### WORK INSTRUCTIONS
Copy the material below verbatim from the line with "Changing binder histidine" to the line with "## Glutamine 18 to tryptophan", both lines included, omitting pictures and every line outside that range.

*** Opening of MATERIAL PROVIDED ***

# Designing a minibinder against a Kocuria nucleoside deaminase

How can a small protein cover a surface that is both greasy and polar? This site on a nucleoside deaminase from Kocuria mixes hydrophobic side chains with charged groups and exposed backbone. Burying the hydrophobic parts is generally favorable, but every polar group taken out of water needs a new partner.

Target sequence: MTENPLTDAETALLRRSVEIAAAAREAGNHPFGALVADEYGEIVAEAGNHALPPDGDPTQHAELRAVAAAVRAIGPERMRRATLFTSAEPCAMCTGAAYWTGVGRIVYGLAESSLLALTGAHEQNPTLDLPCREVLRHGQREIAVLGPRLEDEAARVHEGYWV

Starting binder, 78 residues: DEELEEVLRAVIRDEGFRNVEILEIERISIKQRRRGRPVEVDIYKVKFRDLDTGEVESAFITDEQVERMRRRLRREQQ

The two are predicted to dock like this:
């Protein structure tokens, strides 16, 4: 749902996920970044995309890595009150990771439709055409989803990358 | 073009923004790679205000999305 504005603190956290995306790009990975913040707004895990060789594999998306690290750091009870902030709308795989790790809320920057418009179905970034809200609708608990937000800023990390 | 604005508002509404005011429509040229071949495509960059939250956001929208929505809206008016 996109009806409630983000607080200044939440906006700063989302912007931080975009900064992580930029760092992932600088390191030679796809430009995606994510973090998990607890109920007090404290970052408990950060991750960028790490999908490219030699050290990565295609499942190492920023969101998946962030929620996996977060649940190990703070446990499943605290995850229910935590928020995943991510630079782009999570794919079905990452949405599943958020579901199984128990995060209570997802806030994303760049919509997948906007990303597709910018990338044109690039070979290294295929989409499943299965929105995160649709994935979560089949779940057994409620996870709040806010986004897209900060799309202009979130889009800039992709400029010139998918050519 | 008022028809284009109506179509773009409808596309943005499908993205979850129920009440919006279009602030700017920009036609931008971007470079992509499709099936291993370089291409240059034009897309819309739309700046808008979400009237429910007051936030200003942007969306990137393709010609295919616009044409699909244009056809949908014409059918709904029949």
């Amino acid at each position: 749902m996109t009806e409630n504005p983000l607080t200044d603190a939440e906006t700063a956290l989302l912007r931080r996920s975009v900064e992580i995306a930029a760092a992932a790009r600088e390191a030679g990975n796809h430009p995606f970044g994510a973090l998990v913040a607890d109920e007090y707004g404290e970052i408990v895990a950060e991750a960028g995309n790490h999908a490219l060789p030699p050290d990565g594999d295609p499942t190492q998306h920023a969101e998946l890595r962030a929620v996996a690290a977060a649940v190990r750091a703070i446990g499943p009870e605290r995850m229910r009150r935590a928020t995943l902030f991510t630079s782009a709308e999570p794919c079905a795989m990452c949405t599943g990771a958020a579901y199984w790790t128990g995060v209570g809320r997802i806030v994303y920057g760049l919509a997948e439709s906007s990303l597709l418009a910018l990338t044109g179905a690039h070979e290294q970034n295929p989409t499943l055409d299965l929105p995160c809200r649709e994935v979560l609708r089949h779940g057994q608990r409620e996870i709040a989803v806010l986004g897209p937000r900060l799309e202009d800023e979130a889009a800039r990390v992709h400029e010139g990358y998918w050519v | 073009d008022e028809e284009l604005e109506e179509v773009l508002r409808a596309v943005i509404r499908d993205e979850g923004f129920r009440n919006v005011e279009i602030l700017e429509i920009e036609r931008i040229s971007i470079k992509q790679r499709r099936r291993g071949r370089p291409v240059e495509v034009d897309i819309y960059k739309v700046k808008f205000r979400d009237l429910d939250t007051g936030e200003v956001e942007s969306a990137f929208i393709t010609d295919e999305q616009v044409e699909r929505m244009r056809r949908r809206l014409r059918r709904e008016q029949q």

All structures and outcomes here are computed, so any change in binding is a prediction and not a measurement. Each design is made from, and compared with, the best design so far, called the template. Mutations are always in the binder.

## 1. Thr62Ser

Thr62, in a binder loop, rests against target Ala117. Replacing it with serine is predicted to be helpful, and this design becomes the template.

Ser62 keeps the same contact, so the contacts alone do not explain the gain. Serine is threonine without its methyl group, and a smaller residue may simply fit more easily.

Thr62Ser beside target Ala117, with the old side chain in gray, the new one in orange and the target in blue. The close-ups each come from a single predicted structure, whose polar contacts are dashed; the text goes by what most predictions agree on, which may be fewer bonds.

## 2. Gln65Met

*** Close of MATERIAL PROVIDED ***
*** Opening of MATERIAL PROVIDED ***

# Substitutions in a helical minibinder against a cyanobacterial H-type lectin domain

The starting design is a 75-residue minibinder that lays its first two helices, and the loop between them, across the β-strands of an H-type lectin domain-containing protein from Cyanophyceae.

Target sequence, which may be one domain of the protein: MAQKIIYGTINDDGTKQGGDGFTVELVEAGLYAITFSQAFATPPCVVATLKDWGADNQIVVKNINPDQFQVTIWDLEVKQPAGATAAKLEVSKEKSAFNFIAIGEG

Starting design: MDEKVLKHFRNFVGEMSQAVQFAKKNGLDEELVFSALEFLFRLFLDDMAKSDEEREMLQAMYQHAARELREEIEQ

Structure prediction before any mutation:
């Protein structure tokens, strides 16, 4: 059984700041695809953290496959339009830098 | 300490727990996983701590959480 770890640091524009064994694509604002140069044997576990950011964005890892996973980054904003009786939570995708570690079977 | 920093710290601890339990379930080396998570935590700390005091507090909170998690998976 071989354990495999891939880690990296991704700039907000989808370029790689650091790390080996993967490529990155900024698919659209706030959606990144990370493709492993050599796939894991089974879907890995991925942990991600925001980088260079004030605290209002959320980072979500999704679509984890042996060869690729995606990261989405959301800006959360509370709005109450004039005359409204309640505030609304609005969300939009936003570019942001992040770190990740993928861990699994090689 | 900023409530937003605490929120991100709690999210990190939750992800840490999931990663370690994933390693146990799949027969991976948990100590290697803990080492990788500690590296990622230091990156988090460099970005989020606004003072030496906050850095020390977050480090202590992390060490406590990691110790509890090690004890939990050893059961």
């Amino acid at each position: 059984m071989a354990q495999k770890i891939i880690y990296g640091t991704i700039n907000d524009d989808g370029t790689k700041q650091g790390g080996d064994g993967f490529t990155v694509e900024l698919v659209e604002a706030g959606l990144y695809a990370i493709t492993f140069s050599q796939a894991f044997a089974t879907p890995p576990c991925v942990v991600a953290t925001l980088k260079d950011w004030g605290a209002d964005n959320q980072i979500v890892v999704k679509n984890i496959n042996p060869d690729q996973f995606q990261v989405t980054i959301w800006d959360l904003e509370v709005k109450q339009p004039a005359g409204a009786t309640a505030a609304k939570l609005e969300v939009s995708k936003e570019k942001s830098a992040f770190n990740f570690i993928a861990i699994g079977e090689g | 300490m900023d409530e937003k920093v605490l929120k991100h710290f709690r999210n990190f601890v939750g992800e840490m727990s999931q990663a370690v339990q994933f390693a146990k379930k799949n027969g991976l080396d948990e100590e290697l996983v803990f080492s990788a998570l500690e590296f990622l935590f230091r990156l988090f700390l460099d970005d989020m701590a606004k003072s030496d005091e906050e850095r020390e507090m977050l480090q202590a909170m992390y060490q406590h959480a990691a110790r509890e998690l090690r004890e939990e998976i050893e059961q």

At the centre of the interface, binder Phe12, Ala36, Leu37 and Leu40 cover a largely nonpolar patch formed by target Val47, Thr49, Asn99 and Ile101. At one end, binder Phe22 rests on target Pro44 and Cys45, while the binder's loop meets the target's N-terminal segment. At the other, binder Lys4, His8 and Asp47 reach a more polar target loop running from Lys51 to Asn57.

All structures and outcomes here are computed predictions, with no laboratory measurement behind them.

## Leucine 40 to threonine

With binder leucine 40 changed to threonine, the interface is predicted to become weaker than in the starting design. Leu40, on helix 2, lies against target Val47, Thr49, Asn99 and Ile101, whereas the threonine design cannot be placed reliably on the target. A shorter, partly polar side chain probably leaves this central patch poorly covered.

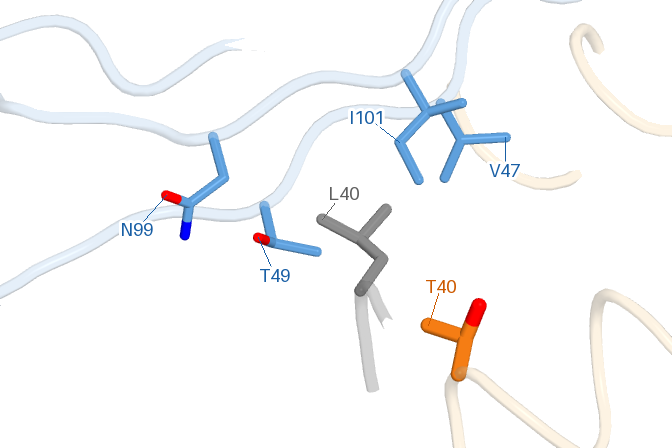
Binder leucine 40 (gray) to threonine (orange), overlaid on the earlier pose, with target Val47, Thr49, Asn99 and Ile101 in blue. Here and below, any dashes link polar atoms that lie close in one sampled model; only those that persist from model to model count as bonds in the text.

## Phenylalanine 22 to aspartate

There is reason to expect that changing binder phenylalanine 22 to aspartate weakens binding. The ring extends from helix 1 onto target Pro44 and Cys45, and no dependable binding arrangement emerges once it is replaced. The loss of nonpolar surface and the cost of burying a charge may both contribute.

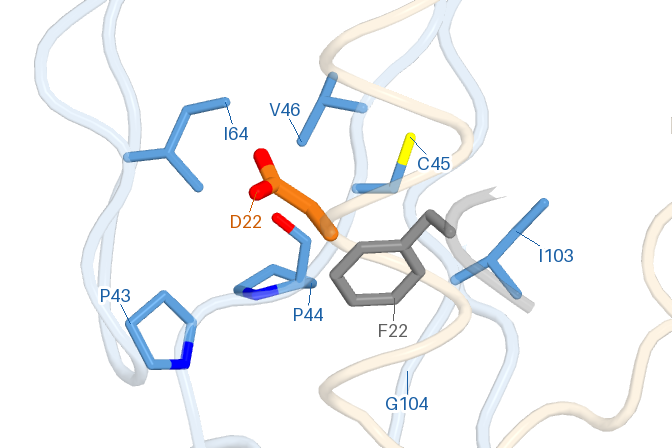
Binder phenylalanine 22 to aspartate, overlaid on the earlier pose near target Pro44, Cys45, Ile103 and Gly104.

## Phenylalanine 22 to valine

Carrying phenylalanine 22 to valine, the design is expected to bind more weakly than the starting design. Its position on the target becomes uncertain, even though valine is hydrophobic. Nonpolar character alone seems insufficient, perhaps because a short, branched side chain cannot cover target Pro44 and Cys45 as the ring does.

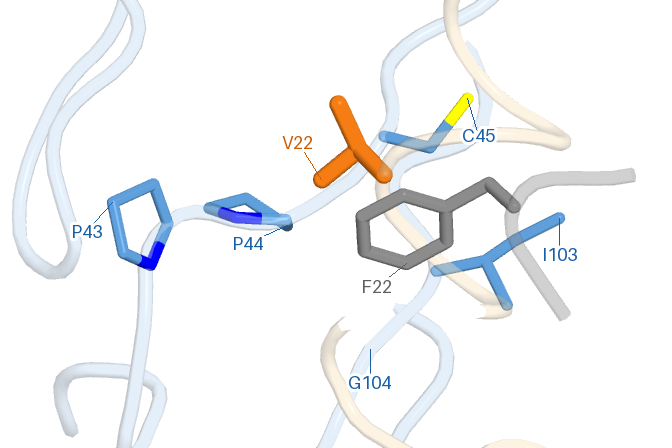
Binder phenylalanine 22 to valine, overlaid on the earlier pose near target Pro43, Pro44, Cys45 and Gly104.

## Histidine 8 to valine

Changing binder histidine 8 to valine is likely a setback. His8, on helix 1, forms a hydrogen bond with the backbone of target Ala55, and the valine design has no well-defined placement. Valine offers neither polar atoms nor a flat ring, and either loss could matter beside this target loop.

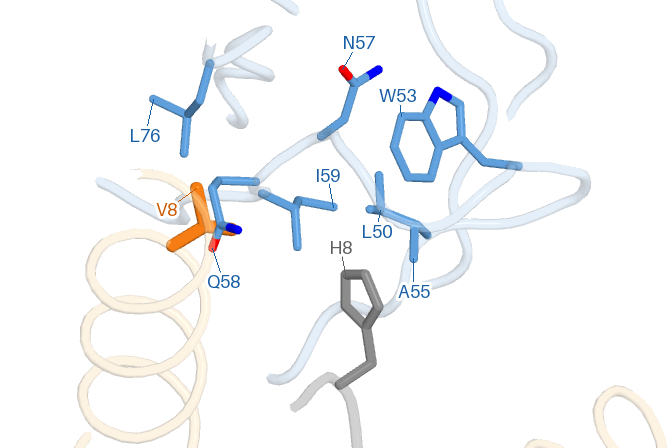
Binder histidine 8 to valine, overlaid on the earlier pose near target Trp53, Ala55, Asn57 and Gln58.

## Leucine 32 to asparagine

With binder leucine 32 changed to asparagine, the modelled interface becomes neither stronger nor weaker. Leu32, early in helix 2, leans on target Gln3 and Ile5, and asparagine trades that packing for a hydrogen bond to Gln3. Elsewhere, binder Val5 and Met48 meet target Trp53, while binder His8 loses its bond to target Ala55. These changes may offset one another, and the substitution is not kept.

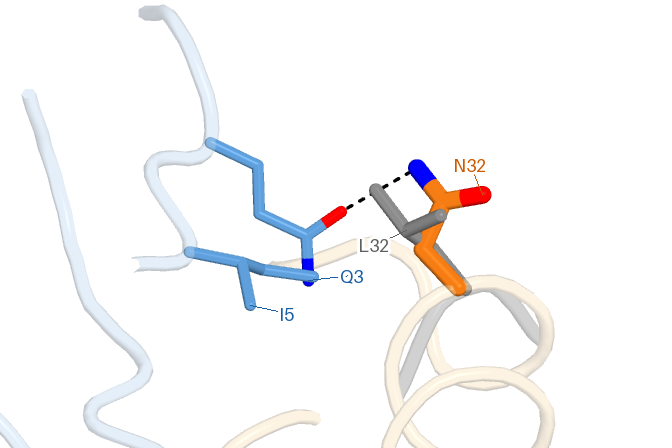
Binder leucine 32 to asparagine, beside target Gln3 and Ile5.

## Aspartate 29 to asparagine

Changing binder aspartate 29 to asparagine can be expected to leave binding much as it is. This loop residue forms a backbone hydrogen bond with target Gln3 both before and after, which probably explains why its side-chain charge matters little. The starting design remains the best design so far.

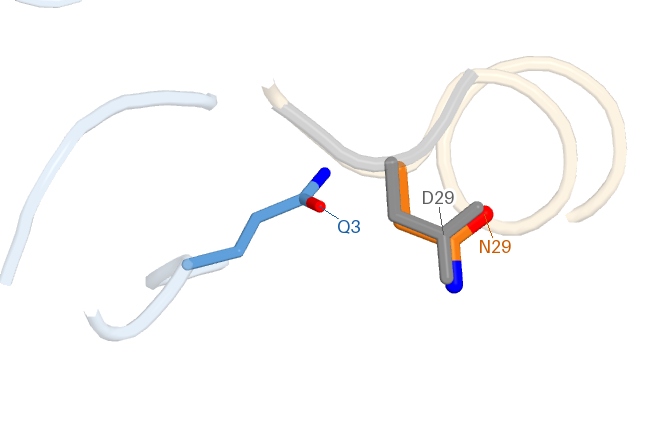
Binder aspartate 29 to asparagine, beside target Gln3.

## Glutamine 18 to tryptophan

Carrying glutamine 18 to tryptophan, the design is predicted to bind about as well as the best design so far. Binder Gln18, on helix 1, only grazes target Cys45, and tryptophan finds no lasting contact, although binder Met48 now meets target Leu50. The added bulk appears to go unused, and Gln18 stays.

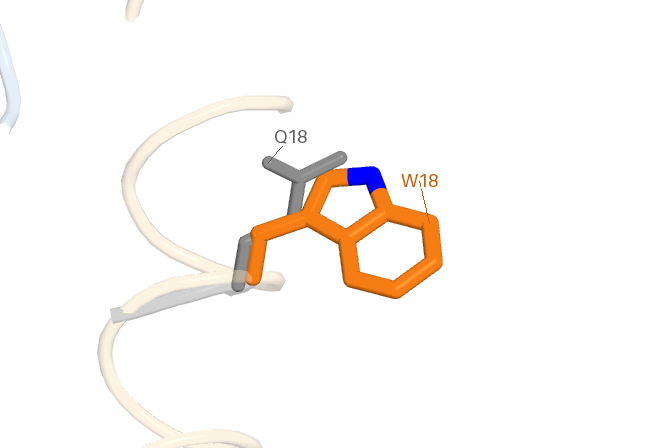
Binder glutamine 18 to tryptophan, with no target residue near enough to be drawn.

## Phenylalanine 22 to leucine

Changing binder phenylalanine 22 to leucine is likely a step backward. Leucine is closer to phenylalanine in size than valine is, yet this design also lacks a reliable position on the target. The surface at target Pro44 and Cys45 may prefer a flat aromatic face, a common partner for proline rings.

*** Close of MATERIAL PROVIDED ***

### OUTPUT
Changing binder histidine 8 to valine is likely a setback. His8, on helix 1, forms a hydrogen bond with the backbone of target Ala55, and the valine design has no well-defined placement. Valine offers neither polar atoms nor a flat ring, and either loss could matter beside this target loop.

Binder histidine 8 to valine, overlaid on the earlier pose near target Trp53, Ala55, Asn57 and Gln58.

## Leucine 32 to asparagine

With binder leucine 32 changed to asparagine, the modelled interface becomes neither stronger nor weaker. Leu32, early in helix 2, leans on target Gln3 and Ile5, and asparagine trades that packing for a hydrogen bond to Gln3. Elsewhere, binder Val5 and Met48 meet target Trp53, while binder His8 loses its bond to target Ala55. These changes may offset one another, and the substitution is not kept.

Binder leucine 32 to asparagine, beside target Gln3 and Ile5.

## Aspartate 29 to asparagine

Changing binder aspartate 29 to asparagine can be expected to leave binding much as it is. This loop residue forms a backbone hydrogen bond with target Gln3 both before and after, which probably explains why its side-chain charge matters little. The starting design remains the best design so far.

Binder aspartate 29 to asparagine, beside target Gln3.

## Glutamine 18 to tryptophan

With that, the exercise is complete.